-------- Exercise material --------

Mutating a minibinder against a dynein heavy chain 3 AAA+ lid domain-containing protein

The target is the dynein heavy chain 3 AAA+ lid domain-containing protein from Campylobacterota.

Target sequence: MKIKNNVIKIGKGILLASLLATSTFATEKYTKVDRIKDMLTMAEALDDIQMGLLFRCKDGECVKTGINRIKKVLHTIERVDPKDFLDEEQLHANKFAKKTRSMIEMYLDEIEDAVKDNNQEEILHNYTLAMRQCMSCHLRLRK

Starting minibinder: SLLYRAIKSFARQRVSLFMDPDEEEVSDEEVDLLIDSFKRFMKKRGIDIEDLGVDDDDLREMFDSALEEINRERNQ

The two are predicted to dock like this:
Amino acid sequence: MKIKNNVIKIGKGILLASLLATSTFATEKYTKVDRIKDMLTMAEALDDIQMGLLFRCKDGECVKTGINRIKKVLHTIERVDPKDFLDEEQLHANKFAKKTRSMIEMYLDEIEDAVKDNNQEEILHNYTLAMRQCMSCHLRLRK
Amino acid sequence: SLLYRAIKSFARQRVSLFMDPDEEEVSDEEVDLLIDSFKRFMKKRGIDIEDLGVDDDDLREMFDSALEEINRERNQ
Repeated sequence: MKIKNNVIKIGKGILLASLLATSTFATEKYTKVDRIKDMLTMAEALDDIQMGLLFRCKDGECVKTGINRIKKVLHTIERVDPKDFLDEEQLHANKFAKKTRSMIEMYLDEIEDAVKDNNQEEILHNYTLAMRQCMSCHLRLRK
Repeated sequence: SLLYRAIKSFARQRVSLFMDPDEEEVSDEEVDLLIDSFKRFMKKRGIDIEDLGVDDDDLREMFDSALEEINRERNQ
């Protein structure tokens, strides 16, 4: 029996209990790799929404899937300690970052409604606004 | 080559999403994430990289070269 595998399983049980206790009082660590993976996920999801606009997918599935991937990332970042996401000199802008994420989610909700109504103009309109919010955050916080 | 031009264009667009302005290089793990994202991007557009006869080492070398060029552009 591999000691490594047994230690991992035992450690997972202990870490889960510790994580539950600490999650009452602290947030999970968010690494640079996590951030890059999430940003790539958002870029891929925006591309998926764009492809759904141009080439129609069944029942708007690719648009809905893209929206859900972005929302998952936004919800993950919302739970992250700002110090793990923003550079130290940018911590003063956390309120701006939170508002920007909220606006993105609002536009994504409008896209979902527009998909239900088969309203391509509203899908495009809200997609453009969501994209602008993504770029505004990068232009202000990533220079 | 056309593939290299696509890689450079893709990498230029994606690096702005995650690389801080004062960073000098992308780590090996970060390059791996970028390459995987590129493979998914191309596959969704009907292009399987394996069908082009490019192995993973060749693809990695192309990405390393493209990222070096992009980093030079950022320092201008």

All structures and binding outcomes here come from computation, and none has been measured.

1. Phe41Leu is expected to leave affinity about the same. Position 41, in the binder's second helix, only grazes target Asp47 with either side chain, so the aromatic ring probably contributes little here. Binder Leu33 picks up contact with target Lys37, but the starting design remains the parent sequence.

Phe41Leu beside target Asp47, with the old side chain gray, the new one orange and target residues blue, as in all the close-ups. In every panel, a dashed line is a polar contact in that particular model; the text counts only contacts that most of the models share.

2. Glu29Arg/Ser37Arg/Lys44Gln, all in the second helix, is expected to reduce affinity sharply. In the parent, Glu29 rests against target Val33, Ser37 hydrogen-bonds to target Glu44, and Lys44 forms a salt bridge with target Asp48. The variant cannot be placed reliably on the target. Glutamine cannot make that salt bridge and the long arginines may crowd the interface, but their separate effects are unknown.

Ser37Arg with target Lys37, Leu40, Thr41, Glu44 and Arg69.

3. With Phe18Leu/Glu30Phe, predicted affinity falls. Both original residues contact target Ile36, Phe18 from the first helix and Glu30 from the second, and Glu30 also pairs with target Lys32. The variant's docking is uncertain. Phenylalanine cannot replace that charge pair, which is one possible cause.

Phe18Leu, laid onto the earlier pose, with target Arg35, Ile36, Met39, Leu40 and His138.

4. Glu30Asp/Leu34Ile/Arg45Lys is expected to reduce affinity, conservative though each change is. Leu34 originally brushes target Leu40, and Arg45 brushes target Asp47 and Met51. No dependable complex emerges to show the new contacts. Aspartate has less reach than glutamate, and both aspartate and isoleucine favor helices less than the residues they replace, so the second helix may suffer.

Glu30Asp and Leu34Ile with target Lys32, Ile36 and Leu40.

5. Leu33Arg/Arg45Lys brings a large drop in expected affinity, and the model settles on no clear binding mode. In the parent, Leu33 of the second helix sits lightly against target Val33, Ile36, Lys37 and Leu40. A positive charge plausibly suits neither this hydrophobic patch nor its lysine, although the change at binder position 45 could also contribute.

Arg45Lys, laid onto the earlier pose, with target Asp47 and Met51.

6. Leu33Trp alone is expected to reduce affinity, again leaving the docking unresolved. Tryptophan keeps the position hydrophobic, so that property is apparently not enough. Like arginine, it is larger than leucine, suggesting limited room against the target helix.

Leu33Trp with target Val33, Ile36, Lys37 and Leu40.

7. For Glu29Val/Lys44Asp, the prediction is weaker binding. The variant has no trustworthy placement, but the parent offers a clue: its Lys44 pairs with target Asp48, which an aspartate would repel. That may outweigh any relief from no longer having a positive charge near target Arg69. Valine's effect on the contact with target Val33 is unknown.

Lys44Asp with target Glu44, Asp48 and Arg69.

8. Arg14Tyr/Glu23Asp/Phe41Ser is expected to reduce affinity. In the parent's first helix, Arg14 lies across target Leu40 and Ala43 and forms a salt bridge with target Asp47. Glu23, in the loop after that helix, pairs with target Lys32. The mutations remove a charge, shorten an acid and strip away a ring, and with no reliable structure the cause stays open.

--------
-------- Exercise material --------

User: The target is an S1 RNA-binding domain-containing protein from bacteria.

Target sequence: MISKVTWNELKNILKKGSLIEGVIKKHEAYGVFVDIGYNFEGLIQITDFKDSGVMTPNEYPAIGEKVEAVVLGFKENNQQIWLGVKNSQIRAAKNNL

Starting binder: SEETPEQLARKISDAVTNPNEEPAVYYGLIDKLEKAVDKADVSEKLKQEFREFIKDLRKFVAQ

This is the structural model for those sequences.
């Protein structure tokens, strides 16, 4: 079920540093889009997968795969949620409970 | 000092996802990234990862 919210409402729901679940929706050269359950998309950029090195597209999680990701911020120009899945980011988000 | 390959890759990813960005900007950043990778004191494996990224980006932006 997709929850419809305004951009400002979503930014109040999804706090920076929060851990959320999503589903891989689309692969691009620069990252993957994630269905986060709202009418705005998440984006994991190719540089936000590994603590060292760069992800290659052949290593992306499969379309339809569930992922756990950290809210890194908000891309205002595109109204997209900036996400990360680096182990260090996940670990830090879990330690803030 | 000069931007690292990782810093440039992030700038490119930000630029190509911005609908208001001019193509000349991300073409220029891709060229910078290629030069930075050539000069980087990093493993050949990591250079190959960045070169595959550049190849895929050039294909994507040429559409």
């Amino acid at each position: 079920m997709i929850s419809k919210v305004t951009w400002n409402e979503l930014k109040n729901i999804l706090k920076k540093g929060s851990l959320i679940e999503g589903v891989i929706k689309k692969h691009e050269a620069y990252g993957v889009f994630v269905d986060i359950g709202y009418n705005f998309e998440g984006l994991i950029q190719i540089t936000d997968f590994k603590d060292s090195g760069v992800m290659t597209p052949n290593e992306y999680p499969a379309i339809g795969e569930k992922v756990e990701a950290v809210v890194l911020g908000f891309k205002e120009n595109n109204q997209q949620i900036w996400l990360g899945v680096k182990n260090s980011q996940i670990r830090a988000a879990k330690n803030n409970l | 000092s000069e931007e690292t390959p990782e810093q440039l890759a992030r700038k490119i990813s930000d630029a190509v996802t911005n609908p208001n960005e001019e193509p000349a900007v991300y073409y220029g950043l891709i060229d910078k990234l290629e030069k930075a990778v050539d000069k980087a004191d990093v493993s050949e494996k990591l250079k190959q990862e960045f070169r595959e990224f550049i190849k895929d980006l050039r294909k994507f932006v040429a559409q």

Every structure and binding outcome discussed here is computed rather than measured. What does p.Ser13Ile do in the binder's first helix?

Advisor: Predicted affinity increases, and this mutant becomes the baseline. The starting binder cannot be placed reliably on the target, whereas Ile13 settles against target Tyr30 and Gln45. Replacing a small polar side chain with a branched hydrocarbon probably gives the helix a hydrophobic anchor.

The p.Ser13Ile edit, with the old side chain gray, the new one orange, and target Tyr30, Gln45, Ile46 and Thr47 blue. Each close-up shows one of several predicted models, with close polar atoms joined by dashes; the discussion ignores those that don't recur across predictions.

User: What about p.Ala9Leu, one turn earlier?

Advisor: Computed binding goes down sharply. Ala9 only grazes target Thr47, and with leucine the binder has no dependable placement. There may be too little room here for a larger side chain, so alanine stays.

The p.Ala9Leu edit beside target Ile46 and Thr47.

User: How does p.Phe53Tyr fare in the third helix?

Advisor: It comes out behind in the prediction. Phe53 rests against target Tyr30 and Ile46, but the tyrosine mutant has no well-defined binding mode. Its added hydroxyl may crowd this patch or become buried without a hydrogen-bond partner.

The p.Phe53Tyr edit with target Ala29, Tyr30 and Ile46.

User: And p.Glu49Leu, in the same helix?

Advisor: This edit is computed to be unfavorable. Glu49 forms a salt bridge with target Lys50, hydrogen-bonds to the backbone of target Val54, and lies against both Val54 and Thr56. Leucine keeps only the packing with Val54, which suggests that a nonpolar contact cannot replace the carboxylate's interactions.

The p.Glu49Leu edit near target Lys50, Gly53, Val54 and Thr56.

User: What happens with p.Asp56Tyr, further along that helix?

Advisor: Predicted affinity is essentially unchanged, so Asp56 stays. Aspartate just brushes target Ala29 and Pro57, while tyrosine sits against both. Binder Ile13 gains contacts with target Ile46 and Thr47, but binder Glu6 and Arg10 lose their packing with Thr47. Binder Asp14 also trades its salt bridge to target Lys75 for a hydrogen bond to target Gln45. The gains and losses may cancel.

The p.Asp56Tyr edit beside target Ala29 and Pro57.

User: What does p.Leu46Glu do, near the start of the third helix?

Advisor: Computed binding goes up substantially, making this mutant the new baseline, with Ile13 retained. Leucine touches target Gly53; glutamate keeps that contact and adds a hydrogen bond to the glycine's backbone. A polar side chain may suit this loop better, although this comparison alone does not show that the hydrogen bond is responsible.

--------
-------- Exercise material --------

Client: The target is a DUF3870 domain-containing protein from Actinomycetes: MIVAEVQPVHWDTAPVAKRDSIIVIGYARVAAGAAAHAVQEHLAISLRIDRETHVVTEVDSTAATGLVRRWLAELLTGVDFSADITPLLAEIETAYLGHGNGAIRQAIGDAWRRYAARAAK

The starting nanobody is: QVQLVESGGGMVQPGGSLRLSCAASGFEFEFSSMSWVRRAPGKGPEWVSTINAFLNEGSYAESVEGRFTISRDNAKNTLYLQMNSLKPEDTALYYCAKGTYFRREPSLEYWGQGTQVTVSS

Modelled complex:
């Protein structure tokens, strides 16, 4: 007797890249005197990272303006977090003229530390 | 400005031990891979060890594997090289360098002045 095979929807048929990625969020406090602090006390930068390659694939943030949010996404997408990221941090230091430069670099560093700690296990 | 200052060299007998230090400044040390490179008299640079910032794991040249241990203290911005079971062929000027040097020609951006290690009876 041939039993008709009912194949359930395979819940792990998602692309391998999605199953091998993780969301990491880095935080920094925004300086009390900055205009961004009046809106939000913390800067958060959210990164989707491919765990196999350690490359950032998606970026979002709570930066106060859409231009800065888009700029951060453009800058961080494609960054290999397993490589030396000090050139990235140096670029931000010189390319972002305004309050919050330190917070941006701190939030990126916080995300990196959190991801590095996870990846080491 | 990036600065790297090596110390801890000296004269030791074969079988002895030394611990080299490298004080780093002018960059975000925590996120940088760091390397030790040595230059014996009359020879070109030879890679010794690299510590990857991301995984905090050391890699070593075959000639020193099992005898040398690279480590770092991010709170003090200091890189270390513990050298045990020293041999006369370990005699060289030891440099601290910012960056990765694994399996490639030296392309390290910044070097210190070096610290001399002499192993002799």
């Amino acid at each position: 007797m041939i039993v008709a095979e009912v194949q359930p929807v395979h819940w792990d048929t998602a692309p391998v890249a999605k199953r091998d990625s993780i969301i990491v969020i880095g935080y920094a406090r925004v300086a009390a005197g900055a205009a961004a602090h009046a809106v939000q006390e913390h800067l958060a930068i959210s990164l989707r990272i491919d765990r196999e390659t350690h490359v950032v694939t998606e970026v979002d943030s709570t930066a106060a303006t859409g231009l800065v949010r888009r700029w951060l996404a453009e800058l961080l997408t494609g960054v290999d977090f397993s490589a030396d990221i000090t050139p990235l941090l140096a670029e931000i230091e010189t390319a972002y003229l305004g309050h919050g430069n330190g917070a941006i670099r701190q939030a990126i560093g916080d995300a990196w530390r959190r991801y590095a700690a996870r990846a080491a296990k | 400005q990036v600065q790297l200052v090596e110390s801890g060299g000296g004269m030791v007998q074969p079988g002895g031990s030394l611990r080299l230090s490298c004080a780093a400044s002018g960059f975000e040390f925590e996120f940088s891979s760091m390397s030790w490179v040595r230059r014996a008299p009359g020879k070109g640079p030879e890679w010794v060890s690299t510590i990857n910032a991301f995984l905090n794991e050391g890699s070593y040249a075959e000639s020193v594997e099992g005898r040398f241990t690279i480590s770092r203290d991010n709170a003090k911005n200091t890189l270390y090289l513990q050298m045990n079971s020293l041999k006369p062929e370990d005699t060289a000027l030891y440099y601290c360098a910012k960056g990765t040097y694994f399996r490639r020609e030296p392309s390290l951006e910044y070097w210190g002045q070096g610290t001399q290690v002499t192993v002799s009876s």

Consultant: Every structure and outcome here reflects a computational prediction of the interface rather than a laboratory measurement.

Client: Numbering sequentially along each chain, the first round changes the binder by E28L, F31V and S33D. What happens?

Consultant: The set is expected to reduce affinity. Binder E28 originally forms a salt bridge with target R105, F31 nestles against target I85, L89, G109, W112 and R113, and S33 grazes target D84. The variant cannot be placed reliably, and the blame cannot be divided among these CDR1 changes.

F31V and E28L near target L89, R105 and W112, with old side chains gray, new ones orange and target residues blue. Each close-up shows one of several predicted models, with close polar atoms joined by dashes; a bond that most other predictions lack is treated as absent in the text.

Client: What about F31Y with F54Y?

--------

Assignment: Work out the number of lines in the listing above that hold the string "Repeated". Reply with that number only.

Exercise result: 2